WORK ORDER: What do the lines from the one containing "Tyrosine 98 to phenylalanine and" through the end of the entries say? Quote them exactly, and only them.

(Saved data entries)
>>>
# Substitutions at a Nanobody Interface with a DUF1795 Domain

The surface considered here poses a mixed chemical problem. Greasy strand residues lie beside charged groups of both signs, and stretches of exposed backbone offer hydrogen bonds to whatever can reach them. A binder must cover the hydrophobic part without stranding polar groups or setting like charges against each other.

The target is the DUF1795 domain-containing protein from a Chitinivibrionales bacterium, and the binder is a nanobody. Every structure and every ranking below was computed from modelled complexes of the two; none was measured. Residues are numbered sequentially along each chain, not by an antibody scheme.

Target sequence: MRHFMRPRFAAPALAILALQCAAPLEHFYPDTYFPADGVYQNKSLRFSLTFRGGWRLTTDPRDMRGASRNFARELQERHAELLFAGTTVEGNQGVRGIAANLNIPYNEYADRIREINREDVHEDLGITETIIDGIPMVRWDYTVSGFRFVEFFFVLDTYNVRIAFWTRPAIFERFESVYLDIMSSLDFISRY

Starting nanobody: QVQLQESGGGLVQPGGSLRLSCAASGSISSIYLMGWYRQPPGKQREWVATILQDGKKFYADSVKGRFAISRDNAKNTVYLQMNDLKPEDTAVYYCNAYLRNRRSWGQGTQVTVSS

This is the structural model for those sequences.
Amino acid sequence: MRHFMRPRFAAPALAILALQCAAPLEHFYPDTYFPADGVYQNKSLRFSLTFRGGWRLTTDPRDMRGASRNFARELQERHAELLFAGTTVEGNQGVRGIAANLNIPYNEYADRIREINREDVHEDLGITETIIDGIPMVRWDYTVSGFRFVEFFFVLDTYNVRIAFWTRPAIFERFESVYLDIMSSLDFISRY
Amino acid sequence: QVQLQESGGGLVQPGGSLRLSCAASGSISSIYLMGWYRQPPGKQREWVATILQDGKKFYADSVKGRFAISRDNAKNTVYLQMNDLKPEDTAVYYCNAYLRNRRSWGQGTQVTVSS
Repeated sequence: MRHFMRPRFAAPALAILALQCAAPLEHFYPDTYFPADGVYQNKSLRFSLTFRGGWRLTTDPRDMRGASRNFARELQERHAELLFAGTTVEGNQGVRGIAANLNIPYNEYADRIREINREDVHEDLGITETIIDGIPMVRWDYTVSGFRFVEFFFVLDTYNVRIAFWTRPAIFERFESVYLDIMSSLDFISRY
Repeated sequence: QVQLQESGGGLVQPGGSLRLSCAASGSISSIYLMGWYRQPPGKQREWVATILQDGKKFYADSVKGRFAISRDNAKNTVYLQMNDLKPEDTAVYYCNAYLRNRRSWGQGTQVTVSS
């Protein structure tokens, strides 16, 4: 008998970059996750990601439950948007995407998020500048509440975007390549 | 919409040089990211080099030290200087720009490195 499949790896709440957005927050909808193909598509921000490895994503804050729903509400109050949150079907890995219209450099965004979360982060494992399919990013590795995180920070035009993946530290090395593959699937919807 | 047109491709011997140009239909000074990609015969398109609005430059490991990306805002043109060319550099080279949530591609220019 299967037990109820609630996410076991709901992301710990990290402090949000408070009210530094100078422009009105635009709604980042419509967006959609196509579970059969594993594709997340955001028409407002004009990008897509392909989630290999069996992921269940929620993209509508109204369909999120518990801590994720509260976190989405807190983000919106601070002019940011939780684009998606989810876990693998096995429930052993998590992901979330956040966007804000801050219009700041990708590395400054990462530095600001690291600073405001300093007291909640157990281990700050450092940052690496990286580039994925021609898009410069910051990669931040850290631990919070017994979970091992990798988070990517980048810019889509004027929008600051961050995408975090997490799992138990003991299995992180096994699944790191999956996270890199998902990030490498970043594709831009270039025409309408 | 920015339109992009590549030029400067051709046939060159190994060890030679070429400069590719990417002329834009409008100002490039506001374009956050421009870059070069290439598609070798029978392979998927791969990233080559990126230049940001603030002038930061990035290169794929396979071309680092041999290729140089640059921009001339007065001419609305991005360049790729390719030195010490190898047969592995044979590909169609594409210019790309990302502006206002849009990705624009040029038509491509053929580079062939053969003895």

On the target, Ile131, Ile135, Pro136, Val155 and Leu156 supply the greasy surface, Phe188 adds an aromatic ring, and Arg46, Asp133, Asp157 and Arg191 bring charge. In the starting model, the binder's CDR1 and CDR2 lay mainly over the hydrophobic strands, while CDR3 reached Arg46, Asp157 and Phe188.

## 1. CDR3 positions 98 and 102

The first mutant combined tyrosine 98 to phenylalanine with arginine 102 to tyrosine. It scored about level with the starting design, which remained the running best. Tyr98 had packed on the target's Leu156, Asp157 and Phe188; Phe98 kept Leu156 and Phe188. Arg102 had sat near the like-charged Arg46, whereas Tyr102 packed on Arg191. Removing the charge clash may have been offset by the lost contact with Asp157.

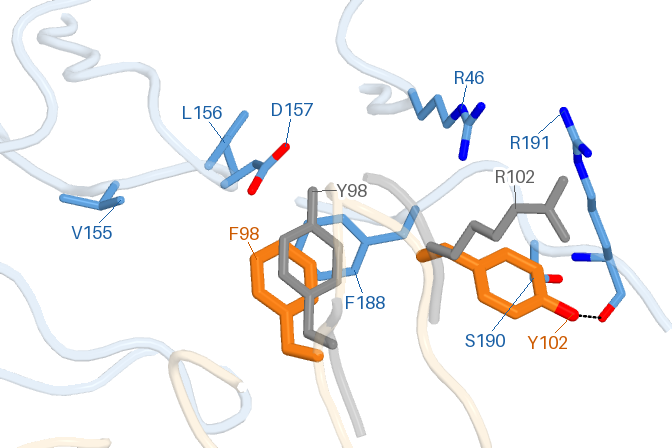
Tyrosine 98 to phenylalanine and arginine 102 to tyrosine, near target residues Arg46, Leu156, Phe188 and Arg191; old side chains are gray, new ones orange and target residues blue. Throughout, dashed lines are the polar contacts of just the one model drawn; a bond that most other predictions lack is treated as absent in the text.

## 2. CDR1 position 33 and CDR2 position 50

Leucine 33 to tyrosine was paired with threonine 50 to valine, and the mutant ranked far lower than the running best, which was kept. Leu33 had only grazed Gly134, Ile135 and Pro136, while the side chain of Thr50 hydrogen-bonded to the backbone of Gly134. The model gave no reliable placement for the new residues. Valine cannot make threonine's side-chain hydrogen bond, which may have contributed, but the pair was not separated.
<<<
ANSWER TO THE EXERCISE:
Tyrosine 98 to phenylalanine and arginine 102 to tyrosine, near target residues Arg46, Leu156, Phe188 and Arg191; old side chains are gray, new ones orange and target residues blue. Throughout, dashed lines are the polar contacts of just the one model drawn; a bond that most other predictions lack is treated as absent in the text.

## 2. CDR1 position 33 and CDR2 position 50

Leucine 33 to tyrosine was paired with threonine 50 to valine, and the mutant ranked far lower than the running best, which was kept. Leu33 had only grazed Gly134, Ile135 and Pro136, while the side chain of Thr50 hydrogen-bonded to the backbone of Gly134. The model gave no reliable placement for the new residues. Valine cannot make threonine's side-chain hydrogen bond, which may have contributed, but the pair was not separated.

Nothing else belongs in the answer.